REQUIREMENT
Across all the entries, how many lines hold "phosphate"? Answer with that number and nothing else.

Records drawn from a dataset
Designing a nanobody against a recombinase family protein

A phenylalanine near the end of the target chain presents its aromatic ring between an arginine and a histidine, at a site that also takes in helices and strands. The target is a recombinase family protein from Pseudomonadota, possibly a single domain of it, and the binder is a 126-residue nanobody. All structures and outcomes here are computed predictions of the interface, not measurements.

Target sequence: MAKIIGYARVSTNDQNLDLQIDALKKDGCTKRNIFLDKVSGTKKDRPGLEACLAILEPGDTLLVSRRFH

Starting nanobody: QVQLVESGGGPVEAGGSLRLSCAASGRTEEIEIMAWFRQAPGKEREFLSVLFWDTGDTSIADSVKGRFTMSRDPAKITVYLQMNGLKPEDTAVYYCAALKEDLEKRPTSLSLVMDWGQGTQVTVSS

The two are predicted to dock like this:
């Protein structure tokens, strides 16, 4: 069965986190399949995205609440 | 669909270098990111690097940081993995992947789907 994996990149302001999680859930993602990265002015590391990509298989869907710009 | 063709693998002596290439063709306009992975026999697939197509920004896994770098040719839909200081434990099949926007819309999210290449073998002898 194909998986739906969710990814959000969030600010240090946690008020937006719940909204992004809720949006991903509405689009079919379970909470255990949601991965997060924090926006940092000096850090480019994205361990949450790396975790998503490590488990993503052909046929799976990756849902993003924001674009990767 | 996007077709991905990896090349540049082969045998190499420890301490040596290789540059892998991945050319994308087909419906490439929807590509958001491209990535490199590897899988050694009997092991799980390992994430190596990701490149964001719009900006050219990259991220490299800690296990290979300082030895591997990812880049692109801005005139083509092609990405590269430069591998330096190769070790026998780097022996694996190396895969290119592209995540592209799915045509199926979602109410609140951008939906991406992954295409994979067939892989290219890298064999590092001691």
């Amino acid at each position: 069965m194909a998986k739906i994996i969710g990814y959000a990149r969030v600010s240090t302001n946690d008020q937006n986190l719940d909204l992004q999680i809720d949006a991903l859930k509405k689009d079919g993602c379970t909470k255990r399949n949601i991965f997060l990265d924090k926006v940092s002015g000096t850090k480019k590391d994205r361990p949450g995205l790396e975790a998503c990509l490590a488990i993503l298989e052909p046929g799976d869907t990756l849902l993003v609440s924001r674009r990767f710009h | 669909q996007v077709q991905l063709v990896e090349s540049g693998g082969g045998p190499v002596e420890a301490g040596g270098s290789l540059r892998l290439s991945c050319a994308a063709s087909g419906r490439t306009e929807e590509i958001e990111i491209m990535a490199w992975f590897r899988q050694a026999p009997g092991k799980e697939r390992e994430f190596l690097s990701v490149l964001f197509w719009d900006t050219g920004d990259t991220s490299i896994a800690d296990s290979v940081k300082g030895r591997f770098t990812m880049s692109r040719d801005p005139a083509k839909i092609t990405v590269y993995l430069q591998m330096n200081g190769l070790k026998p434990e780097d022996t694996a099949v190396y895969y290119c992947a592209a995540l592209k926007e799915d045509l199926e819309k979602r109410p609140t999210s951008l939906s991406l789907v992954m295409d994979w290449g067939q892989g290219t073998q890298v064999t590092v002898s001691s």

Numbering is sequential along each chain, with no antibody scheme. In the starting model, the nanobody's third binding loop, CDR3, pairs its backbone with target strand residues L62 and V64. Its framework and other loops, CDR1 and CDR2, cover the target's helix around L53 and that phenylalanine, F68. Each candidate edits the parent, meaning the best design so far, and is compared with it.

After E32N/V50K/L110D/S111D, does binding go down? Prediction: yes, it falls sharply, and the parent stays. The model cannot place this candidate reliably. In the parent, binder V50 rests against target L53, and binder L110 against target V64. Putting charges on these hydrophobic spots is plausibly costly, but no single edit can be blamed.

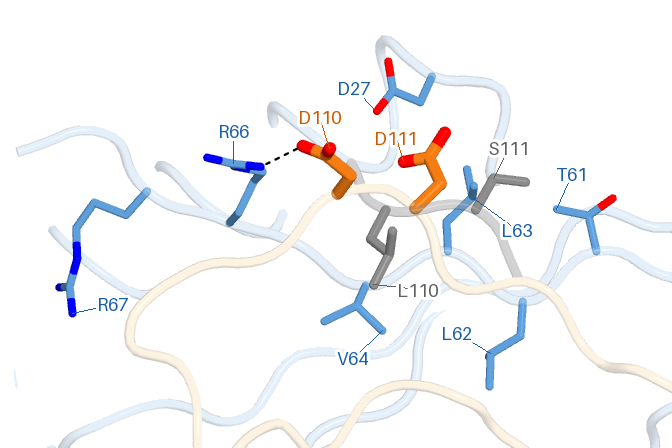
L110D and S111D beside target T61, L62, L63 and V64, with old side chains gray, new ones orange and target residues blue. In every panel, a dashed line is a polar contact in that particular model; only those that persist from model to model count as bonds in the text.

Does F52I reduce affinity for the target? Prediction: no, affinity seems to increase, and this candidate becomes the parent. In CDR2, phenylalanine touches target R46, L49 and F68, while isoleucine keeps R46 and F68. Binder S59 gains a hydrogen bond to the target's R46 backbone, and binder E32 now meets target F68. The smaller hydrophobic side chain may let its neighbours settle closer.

---

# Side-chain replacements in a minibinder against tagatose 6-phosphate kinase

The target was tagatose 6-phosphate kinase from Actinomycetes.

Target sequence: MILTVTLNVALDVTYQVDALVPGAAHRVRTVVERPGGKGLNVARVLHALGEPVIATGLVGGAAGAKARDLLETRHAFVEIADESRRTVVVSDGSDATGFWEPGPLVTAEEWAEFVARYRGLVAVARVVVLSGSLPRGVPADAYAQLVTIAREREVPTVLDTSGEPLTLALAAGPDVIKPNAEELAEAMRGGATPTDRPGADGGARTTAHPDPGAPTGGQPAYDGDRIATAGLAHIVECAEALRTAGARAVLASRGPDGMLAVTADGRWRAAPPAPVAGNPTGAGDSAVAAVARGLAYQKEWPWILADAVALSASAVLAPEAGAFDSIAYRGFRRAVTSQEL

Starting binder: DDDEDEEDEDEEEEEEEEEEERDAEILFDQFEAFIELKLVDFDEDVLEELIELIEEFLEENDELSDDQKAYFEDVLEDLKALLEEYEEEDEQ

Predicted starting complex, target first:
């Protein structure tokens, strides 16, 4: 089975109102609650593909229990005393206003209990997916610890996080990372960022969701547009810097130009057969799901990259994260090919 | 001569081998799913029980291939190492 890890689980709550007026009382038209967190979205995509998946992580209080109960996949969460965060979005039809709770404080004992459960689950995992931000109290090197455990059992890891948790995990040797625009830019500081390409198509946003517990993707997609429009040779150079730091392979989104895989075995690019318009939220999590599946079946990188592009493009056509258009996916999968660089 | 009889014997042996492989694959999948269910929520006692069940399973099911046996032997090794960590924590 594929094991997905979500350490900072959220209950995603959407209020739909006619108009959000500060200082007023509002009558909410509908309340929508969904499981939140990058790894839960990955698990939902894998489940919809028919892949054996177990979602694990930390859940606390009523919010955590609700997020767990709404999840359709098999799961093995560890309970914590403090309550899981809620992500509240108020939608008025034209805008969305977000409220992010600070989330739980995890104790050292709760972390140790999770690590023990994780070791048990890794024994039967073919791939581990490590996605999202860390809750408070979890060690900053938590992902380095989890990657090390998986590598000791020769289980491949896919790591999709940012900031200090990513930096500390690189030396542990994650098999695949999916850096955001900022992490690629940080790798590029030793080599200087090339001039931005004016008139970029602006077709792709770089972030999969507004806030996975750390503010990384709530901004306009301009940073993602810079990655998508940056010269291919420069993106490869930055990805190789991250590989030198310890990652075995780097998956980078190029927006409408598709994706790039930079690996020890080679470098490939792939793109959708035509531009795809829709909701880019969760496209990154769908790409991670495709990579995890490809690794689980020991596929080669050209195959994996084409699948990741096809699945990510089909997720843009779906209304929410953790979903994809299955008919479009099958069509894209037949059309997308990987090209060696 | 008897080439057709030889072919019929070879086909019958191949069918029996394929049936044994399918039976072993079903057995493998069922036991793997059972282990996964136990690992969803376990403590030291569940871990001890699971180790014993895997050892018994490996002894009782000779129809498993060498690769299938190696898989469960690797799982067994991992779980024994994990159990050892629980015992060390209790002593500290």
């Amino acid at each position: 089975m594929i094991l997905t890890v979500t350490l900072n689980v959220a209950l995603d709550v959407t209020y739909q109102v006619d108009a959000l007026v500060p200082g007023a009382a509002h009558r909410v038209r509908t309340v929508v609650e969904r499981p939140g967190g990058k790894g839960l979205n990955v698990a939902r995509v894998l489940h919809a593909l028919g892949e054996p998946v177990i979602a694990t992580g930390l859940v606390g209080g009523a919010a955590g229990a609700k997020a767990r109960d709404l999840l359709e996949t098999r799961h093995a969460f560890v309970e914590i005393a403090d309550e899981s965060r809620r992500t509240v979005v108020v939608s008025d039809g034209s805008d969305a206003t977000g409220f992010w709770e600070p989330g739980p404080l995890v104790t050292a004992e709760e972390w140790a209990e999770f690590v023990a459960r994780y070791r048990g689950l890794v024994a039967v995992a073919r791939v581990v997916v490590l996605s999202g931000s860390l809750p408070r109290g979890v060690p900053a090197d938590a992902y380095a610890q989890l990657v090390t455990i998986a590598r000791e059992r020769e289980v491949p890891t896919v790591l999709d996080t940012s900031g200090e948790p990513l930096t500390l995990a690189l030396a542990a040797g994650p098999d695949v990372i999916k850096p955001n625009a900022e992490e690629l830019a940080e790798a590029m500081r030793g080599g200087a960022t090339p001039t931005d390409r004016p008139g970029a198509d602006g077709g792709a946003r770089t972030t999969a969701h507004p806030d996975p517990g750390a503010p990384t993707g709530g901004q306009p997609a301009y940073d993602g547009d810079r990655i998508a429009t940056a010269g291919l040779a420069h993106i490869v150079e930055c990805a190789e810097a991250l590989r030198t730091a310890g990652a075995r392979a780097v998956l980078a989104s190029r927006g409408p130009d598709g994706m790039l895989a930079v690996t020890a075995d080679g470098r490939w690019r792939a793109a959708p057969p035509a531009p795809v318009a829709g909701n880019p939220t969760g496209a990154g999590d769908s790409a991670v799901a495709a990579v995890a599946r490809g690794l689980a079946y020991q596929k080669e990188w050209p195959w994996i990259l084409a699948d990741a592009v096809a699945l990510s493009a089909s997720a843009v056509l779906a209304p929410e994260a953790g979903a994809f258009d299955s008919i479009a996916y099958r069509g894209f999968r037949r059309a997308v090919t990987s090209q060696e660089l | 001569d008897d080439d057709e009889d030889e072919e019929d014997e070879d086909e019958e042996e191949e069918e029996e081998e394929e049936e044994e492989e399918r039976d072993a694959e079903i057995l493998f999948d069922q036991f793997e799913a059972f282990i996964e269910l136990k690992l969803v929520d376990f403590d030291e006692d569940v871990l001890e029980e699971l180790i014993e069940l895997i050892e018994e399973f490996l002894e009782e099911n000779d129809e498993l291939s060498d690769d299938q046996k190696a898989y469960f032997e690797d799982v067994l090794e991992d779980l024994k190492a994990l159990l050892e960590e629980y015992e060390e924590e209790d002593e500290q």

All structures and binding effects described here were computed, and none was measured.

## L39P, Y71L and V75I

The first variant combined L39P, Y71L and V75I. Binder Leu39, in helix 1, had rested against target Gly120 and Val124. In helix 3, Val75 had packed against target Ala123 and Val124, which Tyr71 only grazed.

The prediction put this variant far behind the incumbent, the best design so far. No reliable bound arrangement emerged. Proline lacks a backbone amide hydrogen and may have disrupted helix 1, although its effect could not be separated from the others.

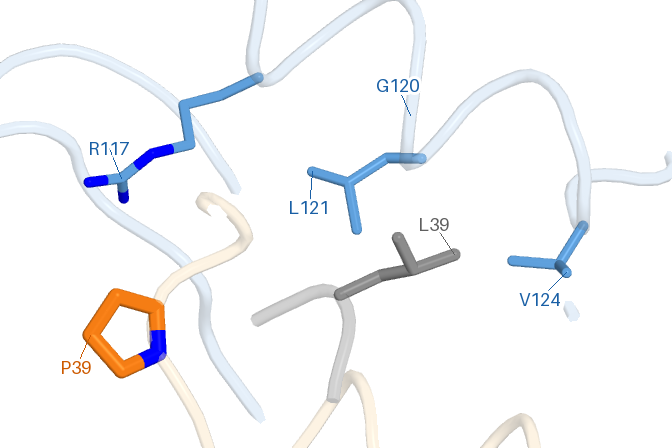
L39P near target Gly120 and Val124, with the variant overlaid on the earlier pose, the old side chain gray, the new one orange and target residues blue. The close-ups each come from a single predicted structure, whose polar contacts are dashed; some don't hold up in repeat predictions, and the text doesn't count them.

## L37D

EXERCISE RESPONSE
2